Objectives: To determine whether high-sensitivity C-reactive protein (hs-CRP) concentrations differ between Chinese, Malays, and Indians with and without type 2 diabetes mellitus and to look for an association with demographic, metabolic and therapeutic variables.

Methods: Phase 1: We retrieved records of 50 Chinese, 51 Malay, and 67 Indian individuals who had routine health screening blood tests. Phase 2: We recruited 111 Chinese, 68 Malays, and 67 Indians with type 2 diabetes mellitus and measured their hs-CRP in addition to standard laboratory tests.

Results: Phase 1: The median hs-CRP was 0.6 mg/L (0.2-6.2) in Chinese, 1.2 mg/L (0.2-7.9) in Malays, and 1.9 mg/L (0.2-10.0) in Indians.

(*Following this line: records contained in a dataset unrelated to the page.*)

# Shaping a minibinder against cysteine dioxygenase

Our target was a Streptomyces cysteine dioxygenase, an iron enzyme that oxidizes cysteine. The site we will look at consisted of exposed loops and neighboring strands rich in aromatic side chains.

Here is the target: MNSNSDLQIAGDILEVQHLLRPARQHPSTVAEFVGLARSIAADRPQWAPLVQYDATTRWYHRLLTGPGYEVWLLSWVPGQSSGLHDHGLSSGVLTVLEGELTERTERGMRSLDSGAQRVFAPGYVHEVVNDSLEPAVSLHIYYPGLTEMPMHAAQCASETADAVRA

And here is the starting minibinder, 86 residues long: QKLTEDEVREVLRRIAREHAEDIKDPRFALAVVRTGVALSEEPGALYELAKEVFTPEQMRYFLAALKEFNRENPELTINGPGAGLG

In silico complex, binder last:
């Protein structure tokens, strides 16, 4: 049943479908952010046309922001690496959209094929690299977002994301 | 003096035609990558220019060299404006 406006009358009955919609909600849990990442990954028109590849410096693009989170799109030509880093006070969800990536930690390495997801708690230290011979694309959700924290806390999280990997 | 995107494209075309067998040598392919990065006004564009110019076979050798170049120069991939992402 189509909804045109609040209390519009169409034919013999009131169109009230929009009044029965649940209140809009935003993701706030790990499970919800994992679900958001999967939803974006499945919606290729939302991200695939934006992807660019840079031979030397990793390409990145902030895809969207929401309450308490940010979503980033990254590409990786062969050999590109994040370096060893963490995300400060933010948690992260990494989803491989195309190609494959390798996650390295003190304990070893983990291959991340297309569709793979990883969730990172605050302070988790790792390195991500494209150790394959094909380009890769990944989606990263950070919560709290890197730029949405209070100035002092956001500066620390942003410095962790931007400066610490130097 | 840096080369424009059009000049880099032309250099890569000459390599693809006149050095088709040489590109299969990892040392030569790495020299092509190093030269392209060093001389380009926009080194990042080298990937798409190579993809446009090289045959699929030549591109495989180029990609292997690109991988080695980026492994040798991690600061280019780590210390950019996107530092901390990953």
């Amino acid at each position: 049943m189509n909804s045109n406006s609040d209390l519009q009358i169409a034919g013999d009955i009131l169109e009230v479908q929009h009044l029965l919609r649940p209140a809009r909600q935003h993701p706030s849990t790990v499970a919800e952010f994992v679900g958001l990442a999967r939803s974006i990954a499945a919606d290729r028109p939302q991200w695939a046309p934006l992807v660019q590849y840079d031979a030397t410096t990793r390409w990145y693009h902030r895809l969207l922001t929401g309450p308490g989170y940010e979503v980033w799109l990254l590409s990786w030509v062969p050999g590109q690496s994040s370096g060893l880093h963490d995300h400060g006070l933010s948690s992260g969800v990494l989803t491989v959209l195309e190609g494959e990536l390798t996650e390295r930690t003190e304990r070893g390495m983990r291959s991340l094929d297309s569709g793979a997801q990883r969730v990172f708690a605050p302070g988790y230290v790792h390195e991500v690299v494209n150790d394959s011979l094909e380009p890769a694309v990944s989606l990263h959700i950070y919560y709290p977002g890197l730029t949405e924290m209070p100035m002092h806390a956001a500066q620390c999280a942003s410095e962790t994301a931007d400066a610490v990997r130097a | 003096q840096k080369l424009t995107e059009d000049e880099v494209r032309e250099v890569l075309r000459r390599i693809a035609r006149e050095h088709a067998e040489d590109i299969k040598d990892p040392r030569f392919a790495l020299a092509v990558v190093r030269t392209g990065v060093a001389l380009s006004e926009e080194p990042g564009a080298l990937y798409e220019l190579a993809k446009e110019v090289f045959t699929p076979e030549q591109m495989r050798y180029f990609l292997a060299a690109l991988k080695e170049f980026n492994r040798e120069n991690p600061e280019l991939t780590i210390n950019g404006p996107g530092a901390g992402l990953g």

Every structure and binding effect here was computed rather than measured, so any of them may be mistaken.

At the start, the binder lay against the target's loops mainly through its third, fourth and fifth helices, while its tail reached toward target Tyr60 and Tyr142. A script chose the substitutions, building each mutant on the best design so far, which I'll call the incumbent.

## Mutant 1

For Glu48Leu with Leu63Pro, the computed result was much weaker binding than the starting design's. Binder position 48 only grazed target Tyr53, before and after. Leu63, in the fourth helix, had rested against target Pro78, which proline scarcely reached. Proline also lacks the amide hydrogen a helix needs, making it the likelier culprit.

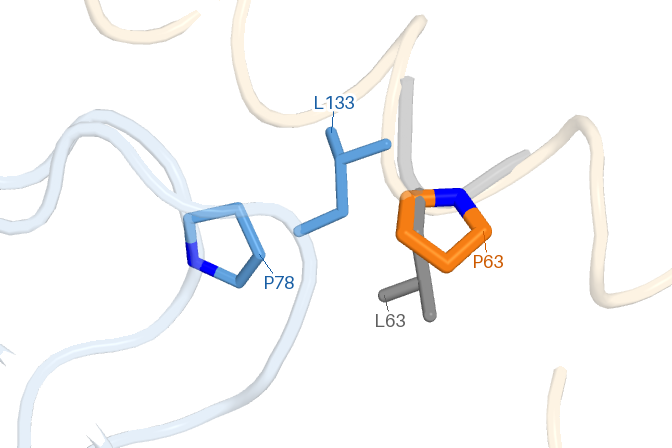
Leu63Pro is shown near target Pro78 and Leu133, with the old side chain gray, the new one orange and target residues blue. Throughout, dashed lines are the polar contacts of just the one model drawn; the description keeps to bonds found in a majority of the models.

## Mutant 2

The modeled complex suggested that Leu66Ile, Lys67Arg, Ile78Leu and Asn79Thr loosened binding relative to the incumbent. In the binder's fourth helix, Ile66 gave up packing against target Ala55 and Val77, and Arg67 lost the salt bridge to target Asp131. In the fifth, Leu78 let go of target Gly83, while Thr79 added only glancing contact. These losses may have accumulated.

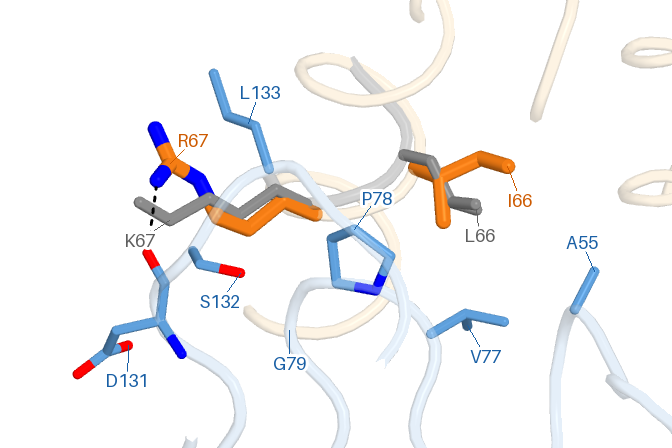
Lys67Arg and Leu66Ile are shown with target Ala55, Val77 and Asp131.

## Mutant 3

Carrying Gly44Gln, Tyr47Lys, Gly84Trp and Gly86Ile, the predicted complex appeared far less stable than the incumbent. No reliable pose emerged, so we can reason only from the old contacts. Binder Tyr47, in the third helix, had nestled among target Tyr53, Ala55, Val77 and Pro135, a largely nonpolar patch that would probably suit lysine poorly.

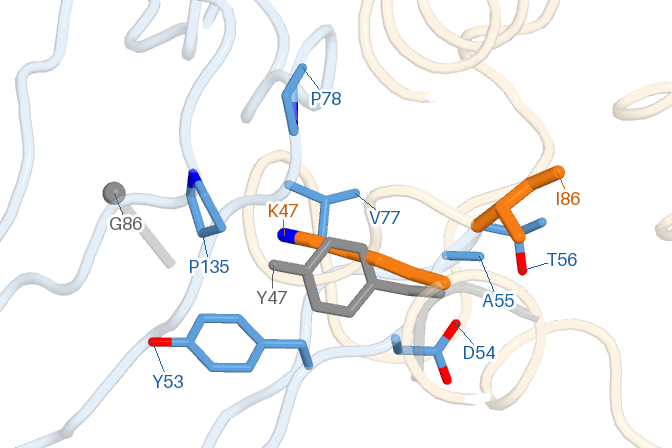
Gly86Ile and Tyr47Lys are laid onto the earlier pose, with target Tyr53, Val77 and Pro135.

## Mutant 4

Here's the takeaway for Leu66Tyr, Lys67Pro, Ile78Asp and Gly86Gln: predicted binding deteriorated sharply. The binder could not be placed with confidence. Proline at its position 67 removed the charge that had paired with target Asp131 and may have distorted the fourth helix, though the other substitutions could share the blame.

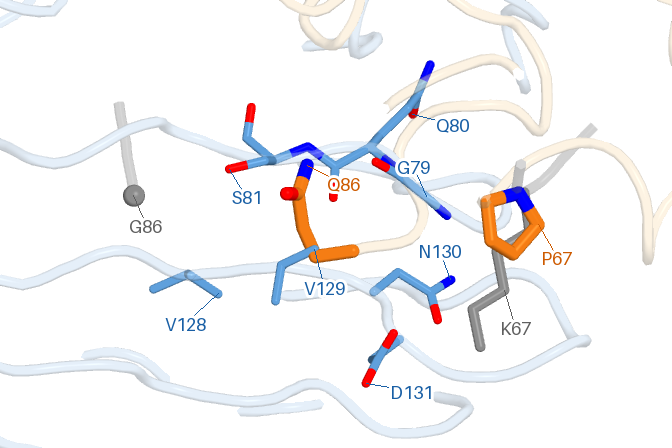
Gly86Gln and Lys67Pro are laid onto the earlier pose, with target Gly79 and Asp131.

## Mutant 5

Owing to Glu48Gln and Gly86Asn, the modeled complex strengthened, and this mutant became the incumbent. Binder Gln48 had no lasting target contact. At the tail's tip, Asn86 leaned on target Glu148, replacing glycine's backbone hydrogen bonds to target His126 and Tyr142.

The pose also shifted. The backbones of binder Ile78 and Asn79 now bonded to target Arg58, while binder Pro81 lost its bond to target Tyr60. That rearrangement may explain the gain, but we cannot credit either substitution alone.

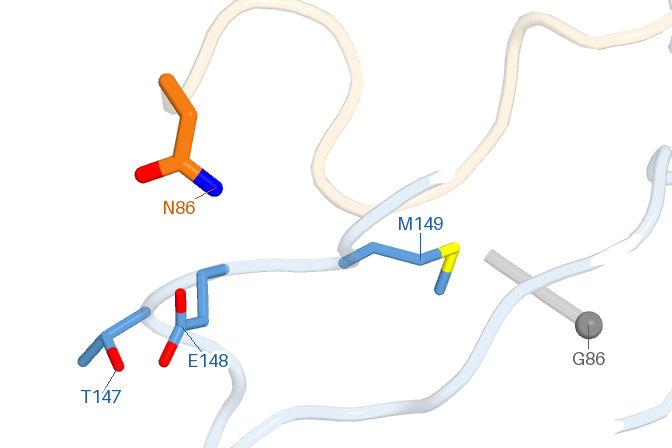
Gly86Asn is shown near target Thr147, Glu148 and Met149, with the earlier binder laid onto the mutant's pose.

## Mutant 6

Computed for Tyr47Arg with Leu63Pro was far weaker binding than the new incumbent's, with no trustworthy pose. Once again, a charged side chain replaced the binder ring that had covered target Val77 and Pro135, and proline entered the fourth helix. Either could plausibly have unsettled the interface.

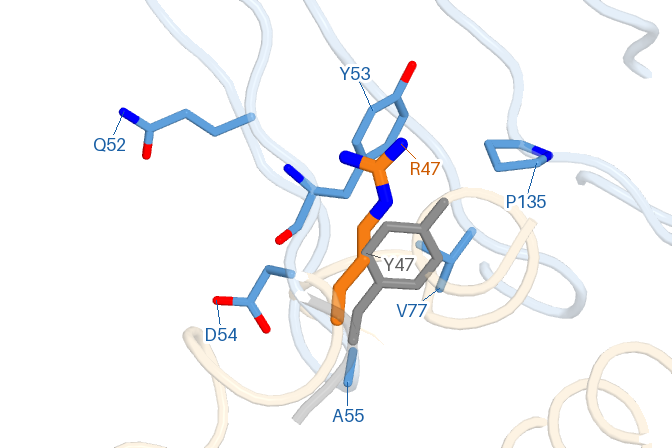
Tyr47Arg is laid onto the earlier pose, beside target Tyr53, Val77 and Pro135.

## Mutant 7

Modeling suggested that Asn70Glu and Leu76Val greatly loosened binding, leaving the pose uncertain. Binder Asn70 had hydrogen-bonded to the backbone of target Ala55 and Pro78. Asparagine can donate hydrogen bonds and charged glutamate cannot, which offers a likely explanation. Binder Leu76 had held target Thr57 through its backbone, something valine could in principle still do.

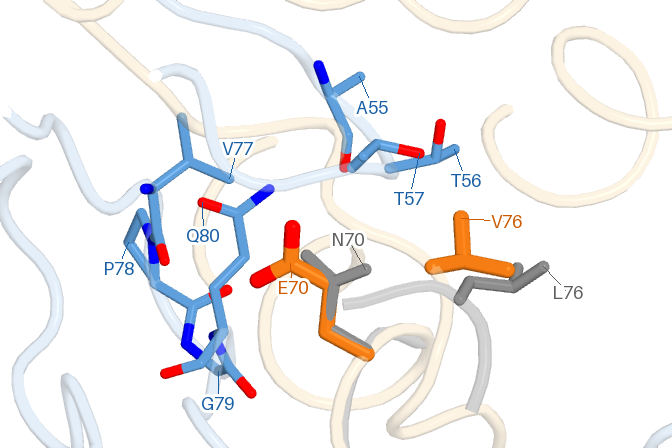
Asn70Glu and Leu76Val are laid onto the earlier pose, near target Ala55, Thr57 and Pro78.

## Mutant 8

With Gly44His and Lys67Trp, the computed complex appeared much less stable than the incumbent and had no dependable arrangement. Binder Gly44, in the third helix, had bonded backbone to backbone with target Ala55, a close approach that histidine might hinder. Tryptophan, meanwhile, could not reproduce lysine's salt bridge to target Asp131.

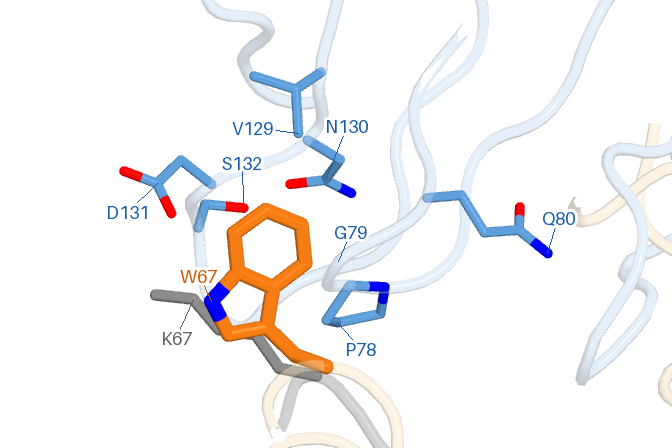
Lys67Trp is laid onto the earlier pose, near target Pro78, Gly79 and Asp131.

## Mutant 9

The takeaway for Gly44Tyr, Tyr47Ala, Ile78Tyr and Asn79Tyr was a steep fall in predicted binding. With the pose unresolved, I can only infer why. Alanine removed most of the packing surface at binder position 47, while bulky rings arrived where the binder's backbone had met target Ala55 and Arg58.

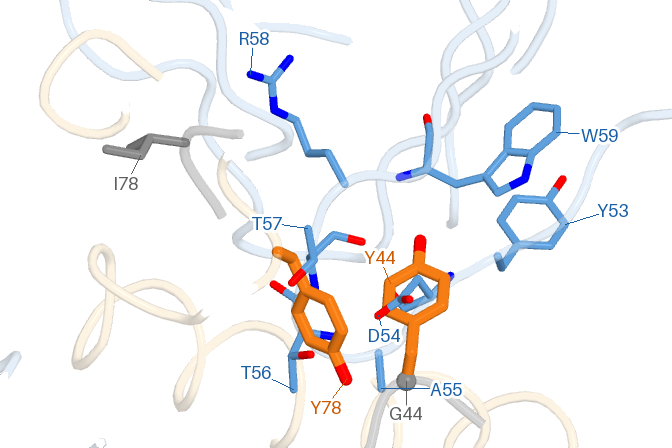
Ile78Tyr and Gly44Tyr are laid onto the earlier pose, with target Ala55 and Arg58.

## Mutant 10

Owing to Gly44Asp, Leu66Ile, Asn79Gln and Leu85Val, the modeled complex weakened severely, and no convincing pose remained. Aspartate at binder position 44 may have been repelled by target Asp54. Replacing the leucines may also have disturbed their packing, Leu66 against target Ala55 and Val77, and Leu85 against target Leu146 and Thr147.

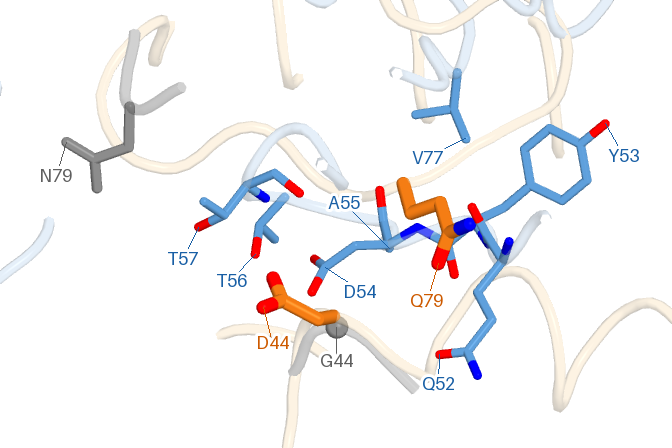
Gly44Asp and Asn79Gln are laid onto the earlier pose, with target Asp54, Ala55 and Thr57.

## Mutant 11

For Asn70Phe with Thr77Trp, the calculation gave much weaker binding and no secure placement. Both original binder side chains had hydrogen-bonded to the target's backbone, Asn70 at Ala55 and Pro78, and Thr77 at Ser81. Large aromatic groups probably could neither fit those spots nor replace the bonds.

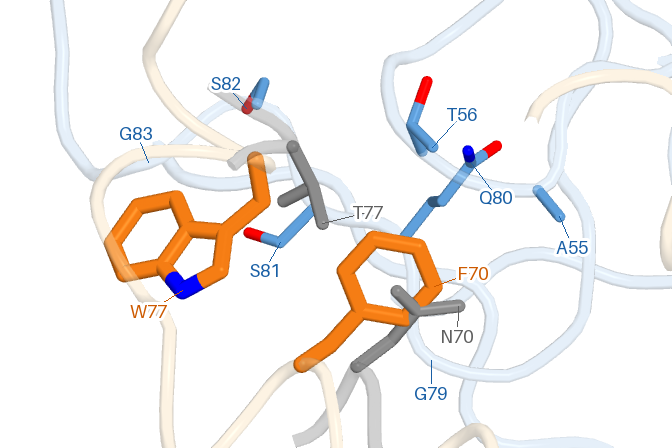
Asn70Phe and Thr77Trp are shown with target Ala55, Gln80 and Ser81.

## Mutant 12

The Indians had higher hs-CRP compared to Chinese (P < 0.05) when adjusted for age, sex, body mass index (BMI), lipids, blood pressure, and smoking, and a significant correlation was seen between female sex, smoking status, fasting glucose and triglyceride concentration, and hs-CRP in all three ethnicities. Phase 2: The median hs-CRP was 1.2 mg/L (0.2-9.9) in Chinese, 2.2 mg/L (0.2-9.0) in Malays, and 2.3 mg/L (0.2-9.8) in Indians. Indians had higher hs-CRP when compared to Chinese (P < 0.05) and a significant correlation was seen between BMI, female gender, diabetes, and the use of metformin and hs-CRP in all three ethnicities (P < 0.05) when adjusted for the above variables and use of aspirin, angiotensin-converting enzyme inhibitor/angiotensin receptor blockers (ACE-I/ARB), statin, metformin, rosiglitazone, sulfonylurea, glinides, acarbose, and insulin.

Conclusion: hs-CRP concentrations are significantly higher in Indians compared to the Chinese (in both the diabetic and nondiabetic individuals) after adjustment for the various demographic, metabolic, and therapeutic variables.